* _Your objective_
Please copy every line of the records below that holds the word "RecX".
________________
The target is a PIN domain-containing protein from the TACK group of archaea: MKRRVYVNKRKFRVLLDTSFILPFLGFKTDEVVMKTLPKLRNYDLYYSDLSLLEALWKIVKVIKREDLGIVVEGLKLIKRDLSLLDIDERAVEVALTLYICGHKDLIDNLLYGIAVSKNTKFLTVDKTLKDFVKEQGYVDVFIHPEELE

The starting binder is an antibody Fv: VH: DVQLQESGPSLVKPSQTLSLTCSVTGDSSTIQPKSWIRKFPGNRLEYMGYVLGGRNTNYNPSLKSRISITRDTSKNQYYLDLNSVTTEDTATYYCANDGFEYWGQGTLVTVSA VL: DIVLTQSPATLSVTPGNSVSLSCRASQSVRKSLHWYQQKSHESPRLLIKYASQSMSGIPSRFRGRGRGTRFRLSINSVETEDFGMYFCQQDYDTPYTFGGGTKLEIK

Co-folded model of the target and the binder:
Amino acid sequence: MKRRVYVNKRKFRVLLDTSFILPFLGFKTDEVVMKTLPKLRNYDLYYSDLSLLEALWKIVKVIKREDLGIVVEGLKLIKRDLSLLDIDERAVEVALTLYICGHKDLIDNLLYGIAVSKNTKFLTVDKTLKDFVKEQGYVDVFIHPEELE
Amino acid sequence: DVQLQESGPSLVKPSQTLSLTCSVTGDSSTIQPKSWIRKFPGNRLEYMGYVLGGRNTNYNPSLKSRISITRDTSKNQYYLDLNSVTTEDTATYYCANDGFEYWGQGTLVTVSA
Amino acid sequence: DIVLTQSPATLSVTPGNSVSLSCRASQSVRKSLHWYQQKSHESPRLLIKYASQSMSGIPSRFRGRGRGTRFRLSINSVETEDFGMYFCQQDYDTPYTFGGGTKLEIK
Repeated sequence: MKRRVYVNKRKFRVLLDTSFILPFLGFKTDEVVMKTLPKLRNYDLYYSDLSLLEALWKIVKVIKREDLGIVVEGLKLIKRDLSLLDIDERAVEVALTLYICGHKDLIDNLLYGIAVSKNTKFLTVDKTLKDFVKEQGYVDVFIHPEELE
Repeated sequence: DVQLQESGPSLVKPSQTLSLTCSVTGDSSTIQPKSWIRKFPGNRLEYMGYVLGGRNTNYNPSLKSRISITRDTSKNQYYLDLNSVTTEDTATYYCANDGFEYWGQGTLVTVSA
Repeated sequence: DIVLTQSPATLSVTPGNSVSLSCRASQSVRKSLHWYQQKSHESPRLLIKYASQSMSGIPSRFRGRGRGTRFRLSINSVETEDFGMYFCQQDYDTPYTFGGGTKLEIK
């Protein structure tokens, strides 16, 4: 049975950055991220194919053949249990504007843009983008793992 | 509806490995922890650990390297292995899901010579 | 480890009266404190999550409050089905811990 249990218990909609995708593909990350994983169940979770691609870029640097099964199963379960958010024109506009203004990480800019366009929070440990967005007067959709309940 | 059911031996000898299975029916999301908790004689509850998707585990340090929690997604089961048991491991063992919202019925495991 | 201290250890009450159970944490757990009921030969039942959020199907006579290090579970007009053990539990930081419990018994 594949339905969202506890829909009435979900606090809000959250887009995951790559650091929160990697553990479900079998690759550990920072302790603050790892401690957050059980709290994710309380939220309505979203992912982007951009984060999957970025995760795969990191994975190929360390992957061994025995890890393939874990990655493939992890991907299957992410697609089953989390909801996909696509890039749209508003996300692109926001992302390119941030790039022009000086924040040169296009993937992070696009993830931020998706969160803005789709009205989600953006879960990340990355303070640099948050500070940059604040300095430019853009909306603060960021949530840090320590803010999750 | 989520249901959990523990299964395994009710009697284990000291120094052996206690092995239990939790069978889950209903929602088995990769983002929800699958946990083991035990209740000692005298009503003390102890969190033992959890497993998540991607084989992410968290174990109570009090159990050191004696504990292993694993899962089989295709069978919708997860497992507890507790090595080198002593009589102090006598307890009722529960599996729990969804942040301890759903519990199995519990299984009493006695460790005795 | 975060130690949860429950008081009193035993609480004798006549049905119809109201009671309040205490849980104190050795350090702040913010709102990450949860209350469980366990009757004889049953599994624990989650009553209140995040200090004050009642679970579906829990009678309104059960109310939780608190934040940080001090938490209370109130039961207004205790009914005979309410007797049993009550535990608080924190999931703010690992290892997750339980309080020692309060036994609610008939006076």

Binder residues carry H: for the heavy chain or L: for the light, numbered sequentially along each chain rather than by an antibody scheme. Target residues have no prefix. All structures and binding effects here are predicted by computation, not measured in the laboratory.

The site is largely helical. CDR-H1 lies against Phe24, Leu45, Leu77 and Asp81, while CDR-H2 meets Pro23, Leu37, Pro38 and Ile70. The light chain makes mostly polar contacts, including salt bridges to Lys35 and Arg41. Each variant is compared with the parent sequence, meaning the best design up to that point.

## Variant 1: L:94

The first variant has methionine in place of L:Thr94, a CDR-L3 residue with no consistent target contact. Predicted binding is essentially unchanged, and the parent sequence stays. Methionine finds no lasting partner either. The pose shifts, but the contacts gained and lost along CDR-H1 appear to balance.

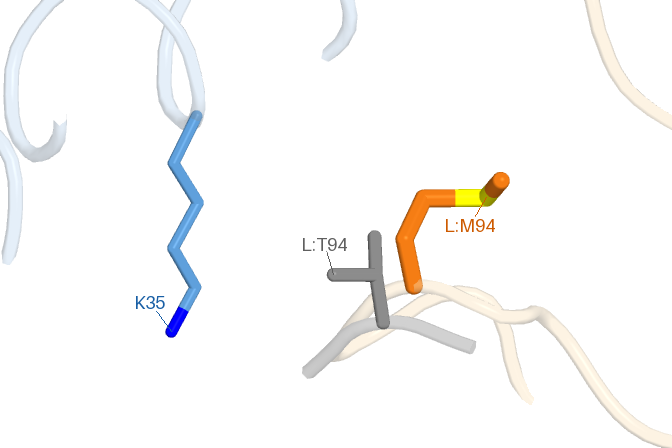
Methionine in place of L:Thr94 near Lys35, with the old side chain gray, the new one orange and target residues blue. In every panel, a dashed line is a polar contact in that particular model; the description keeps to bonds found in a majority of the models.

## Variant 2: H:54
________________
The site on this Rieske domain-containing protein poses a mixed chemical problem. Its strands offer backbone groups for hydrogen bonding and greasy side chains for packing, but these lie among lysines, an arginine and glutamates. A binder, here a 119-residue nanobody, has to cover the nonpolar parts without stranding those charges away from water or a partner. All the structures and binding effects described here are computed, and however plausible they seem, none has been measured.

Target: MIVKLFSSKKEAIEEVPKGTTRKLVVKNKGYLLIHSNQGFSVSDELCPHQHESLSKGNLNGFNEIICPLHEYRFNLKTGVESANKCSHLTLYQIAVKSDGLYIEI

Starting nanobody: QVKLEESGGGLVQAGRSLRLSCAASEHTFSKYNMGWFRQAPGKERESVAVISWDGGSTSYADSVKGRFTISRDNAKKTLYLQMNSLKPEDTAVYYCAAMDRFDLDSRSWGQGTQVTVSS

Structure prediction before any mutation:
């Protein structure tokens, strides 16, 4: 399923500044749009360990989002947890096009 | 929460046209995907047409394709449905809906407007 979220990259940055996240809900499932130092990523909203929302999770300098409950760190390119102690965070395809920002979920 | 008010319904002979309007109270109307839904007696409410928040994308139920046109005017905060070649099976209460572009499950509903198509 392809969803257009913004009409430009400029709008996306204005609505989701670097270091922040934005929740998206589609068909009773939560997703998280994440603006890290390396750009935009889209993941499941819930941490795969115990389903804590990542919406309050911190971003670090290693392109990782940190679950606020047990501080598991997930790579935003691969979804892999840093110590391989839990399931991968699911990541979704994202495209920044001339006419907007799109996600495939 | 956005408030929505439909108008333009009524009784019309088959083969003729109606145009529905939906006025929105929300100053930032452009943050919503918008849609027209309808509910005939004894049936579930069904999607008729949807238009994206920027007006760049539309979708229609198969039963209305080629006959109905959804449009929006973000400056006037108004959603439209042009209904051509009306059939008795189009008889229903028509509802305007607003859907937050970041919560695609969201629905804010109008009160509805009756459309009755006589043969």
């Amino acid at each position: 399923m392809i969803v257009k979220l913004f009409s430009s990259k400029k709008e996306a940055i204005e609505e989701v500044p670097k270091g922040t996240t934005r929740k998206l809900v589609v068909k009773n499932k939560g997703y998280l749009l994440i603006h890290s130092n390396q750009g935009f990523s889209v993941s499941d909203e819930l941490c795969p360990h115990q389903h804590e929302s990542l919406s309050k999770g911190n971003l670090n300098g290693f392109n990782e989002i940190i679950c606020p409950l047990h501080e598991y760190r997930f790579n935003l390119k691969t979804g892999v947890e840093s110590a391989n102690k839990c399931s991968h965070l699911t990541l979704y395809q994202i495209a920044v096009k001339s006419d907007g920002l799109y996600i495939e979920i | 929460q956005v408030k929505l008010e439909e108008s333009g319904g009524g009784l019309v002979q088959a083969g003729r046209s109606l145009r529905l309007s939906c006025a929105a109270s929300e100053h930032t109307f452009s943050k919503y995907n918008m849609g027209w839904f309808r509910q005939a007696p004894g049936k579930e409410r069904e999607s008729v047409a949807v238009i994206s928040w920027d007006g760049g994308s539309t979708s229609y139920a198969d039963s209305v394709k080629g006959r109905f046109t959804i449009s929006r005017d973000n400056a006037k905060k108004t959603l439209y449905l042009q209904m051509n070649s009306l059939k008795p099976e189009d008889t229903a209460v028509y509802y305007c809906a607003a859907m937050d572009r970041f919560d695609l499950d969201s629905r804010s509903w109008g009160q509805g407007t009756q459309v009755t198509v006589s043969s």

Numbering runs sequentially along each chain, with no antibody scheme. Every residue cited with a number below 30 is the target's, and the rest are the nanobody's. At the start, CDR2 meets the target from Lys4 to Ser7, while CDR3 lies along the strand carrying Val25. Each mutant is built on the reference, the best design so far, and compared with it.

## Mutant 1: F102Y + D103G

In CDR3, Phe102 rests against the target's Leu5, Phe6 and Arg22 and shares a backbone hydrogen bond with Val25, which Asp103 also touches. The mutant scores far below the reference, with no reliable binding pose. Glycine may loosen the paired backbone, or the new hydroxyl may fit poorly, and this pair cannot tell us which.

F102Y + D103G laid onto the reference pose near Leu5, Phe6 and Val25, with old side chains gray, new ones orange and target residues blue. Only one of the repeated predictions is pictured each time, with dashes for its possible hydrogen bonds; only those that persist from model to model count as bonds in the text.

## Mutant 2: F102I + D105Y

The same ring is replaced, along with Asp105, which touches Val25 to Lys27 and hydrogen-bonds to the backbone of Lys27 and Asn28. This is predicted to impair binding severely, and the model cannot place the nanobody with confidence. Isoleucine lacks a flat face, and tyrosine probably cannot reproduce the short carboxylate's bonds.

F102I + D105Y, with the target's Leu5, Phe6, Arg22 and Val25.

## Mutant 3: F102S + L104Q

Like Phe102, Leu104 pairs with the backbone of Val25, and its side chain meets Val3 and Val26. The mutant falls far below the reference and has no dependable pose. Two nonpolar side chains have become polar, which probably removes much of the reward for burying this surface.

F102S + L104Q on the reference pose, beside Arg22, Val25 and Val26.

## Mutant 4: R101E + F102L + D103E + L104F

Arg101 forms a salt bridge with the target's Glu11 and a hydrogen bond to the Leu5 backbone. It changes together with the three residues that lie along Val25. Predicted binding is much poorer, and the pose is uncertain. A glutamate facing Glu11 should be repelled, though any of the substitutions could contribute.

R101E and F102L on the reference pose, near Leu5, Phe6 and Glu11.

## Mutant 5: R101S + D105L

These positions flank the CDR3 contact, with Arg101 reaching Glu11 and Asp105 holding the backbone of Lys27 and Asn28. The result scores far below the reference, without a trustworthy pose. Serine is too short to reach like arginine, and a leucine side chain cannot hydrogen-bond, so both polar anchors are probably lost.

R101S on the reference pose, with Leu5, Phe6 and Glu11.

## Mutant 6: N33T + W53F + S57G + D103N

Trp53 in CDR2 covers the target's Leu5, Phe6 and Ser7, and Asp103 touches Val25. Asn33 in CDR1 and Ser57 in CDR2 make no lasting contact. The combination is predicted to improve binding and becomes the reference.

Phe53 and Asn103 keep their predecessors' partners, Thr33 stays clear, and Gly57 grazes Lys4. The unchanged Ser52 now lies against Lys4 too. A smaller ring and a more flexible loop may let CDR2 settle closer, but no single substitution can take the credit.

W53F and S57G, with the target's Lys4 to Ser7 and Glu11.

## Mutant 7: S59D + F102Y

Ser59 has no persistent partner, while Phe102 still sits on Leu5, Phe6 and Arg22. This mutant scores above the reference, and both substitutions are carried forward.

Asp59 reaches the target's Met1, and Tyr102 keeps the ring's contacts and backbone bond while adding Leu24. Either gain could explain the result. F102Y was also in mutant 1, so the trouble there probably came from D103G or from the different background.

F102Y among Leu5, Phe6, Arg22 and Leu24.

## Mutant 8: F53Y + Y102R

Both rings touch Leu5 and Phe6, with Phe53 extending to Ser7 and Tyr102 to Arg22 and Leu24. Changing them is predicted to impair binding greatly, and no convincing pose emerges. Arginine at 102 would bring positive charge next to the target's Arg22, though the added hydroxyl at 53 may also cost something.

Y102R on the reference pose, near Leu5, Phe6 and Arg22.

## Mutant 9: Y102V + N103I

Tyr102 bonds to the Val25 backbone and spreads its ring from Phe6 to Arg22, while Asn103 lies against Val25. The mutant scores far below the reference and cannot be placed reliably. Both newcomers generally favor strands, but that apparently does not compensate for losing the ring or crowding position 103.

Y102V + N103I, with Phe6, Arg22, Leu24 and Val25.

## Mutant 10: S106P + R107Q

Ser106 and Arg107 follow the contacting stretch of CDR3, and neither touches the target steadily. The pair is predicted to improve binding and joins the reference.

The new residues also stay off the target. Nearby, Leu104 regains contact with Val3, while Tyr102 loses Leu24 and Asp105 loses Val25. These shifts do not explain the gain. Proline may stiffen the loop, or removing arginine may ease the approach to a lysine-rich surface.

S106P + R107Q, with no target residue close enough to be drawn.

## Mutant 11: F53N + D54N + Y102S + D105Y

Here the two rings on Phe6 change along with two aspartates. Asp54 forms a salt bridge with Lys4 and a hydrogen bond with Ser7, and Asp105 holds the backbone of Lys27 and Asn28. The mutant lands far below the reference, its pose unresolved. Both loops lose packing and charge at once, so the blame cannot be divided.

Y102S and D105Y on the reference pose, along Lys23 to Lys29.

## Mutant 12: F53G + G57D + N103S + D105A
________________
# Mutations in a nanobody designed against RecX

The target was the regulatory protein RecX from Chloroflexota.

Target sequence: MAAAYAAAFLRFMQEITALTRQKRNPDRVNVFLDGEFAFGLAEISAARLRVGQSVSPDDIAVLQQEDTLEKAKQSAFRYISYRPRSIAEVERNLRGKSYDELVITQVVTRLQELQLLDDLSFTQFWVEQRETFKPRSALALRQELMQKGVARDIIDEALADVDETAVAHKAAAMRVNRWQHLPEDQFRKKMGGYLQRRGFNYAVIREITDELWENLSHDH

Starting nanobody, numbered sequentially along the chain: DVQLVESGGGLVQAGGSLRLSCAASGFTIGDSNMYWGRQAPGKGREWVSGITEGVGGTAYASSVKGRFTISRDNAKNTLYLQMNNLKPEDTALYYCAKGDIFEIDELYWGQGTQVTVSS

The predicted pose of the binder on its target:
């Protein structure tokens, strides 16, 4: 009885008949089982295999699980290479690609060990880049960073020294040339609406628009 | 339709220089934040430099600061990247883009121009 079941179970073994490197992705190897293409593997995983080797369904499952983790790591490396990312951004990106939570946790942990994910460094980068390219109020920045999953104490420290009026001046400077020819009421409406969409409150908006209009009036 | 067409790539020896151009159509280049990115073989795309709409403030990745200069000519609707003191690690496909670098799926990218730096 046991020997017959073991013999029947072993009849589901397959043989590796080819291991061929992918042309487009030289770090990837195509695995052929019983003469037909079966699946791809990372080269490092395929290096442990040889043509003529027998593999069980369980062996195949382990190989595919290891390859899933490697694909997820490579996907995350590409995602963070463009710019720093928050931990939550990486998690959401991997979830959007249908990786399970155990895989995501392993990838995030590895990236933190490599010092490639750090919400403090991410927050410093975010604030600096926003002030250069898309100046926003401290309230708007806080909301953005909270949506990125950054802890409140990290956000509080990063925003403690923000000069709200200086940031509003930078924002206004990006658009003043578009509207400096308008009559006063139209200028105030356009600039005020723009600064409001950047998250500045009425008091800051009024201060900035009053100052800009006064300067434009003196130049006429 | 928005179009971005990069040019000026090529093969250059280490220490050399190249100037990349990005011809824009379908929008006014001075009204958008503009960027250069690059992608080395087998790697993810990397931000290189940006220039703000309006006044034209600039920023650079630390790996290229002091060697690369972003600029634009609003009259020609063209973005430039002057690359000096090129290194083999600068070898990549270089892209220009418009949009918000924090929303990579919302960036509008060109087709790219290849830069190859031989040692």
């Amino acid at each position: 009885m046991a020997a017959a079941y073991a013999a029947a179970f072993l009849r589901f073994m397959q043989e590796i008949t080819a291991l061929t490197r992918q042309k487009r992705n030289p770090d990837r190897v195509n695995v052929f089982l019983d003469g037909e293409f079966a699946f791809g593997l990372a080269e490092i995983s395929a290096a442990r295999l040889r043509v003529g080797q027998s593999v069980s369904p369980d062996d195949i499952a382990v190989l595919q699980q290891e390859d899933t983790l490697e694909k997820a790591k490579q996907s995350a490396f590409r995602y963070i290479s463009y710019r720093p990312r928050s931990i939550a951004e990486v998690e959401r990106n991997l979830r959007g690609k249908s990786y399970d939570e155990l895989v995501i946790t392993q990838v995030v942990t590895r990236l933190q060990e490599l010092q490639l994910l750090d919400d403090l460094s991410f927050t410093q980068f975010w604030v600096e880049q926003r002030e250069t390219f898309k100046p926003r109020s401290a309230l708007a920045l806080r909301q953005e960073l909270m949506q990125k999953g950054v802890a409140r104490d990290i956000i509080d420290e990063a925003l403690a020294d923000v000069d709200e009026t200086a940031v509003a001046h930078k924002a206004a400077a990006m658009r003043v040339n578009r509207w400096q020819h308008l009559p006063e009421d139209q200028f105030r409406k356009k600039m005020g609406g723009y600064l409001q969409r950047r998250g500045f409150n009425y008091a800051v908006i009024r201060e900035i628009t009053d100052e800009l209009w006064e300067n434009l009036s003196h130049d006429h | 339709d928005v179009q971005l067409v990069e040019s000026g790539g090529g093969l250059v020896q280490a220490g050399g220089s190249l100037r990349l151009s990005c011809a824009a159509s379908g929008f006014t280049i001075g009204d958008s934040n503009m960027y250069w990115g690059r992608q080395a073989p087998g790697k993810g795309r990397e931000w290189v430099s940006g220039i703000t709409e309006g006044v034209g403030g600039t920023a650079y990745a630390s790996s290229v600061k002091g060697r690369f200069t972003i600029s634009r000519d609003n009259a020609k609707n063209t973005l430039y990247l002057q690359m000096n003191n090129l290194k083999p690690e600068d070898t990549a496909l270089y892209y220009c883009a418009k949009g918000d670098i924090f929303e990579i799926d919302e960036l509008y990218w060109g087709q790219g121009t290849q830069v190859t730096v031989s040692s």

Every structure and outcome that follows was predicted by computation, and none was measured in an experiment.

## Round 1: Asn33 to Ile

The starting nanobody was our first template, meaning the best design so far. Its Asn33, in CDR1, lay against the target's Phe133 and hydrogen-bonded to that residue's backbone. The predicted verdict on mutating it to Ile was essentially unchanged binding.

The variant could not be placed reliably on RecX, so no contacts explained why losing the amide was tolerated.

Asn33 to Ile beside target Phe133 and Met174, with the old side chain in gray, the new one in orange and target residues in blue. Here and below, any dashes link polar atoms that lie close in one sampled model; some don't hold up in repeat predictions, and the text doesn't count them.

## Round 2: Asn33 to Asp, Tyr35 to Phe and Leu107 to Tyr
________________
* _Reply_
# Mutations in a nanobody designed against RecX
The target was the regulatory protein RecX from Chloroflexota.
The variant could not be placed reliably on RecX, so no contacts explained why losing the amide was tolerated.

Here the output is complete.